The mix of Hindi and English is the language of the street and the college
campus, and its sound sets many parents' teeth on edge. It's a bridge
between two cultures that has become an island of its own, a distinct
hybrid culture for people who aspire to make it rich abroad without
sacrificing the sassiness of the mother tongue. And it may soon claim more
native speakers worldwide than English.

Once, Indians would ridicule the jumbled language of their expatriate
cousins, the so-called ABCDs - or the American-Born Confused Desi. (Desi
means countryman.) Now that jumble is hip, and turning up in the oddest
places, from television ads to taxicabs, and even hit movies, such as
"Bend it Like Beckham" or "Monsoon Wedding."

"Before, advertisements used to be conceived in English and then just
translated into Hindi almost as an afterthought," says Ashok Chakravarty,
head of the creative division of Publicis India, an advertising firm
outside New Delhi. But that method doesn't work for the vast majority of
Indians who know only a smattering of English. "You may be understood, but
not vibed with. That's why all the multinational corporations now speak
Hinglish in their ads."

To get an idea of what the tamasha (ruckus) is all about, listen to a
typical Hinglish advertisement. Pepsi, for instance, has given its global
"Ask for more" campaign a local Hinglish flavor: "Yeh Dil Maange More"
(the heart wants more). Not to be outdone, Coke has its own Hinglish
slogan: "Life ho to aisi" (Life should be like this).

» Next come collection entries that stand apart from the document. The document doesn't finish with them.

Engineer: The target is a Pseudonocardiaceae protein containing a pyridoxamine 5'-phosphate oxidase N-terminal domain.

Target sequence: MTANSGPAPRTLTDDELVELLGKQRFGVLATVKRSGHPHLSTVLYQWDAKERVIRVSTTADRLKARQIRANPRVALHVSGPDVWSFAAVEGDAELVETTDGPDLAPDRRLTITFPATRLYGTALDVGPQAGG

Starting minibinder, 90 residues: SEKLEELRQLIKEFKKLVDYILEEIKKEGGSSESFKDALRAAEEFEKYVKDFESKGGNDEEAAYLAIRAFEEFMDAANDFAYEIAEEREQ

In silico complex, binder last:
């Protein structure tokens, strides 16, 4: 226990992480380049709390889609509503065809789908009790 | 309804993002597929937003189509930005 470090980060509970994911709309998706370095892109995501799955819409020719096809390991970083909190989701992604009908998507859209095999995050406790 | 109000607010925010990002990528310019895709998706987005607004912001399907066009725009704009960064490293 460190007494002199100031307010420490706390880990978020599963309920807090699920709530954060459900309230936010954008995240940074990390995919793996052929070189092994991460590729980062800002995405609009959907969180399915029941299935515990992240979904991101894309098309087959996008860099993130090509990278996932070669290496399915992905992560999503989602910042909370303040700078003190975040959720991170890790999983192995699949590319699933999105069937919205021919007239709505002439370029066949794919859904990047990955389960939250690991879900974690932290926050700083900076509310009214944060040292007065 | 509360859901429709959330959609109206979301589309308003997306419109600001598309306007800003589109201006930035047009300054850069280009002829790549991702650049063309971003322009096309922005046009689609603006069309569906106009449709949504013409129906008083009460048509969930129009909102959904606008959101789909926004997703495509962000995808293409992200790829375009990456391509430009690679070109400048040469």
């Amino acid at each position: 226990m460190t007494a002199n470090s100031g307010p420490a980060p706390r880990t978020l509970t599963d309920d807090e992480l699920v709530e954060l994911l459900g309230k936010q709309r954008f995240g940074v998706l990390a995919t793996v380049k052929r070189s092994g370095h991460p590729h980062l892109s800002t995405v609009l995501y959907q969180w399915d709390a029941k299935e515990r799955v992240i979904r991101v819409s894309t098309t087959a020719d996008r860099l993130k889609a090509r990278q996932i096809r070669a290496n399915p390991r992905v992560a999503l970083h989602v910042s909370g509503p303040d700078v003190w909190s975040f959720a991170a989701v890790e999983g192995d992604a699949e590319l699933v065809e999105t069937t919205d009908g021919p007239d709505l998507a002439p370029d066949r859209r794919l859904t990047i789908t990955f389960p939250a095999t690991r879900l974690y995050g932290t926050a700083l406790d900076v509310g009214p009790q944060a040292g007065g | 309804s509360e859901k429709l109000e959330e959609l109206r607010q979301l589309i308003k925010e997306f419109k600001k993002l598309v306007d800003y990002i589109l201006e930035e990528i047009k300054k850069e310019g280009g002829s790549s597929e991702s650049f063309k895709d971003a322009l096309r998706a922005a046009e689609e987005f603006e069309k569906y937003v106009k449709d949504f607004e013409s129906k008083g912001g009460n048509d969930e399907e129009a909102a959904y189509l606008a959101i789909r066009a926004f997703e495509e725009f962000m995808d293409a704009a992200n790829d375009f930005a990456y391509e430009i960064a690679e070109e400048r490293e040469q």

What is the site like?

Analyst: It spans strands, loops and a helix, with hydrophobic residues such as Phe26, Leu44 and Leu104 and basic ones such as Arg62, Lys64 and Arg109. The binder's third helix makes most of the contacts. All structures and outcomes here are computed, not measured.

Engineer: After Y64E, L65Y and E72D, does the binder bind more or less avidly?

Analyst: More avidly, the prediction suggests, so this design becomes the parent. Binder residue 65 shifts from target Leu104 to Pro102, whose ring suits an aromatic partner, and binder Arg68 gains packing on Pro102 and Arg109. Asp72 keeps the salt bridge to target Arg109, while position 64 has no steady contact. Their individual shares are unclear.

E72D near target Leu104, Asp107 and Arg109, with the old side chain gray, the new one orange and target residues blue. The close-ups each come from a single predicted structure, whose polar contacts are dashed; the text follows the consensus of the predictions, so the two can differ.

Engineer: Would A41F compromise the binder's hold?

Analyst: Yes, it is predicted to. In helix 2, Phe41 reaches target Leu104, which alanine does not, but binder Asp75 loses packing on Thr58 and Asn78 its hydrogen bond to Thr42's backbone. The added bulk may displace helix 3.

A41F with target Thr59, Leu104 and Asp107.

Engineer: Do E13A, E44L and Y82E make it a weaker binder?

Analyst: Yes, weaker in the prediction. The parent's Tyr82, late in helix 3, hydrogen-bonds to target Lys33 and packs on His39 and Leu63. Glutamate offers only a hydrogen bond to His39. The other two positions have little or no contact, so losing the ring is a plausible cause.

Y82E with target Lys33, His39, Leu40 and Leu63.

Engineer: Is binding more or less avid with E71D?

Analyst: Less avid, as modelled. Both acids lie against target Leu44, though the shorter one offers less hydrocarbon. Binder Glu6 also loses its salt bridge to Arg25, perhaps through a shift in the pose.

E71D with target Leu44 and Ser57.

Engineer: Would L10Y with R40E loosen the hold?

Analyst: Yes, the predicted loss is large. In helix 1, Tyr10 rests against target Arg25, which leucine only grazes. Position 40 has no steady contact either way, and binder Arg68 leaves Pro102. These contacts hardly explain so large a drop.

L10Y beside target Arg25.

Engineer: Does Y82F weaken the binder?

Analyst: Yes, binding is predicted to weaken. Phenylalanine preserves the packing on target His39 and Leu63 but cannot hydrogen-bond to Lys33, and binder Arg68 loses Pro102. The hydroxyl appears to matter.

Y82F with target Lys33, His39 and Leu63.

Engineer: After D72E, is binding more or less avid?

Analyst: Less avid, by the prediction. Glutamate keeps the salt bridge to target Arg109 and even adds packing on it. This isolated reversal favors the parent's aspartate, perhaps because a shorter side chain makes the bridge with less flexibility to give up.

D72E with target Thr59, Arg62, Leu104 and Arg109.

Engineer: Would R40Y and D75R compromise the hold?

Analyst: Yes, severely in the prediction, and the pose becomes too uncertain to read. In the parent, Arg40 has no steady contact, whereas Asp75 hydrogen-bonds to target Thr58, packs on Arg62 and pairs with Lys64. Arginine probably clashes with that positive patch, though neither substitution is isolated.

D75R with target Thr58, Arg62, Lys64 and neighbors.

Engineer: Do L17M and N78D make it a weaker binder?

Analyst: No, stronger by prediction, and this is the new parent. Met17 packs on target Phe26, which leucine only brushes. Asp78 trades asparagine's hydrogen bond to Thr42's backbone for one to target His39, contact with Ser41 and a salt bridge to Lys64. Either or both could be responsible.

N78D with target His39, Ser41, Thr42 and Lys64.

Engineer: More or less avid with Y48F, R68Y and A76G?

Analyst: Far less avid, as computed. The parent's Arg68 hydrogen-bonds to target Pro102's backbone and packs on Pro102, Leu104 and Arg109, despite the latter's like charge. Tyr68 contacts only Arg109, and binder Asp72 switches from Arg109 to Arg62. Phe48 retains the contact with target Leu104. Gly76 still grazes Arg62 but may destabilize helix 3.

Domino's Pizza, which offers Indian curiosities such as the chicken tikka
pizza, asks its customers "Hungry kya?" (Are you hungry?), and McDonald's
current campaign spoofs the jumbled construction of Hinglish sentences
with its campaign, "What your bahana is?" (Bahana means excuse, as in,
"What's your excuse for eating McDonald's and not home-cooked food?")
None of this would have happened 10 years ago, says Sushobhan Mukherjee,
strategic planning director for Publicis India.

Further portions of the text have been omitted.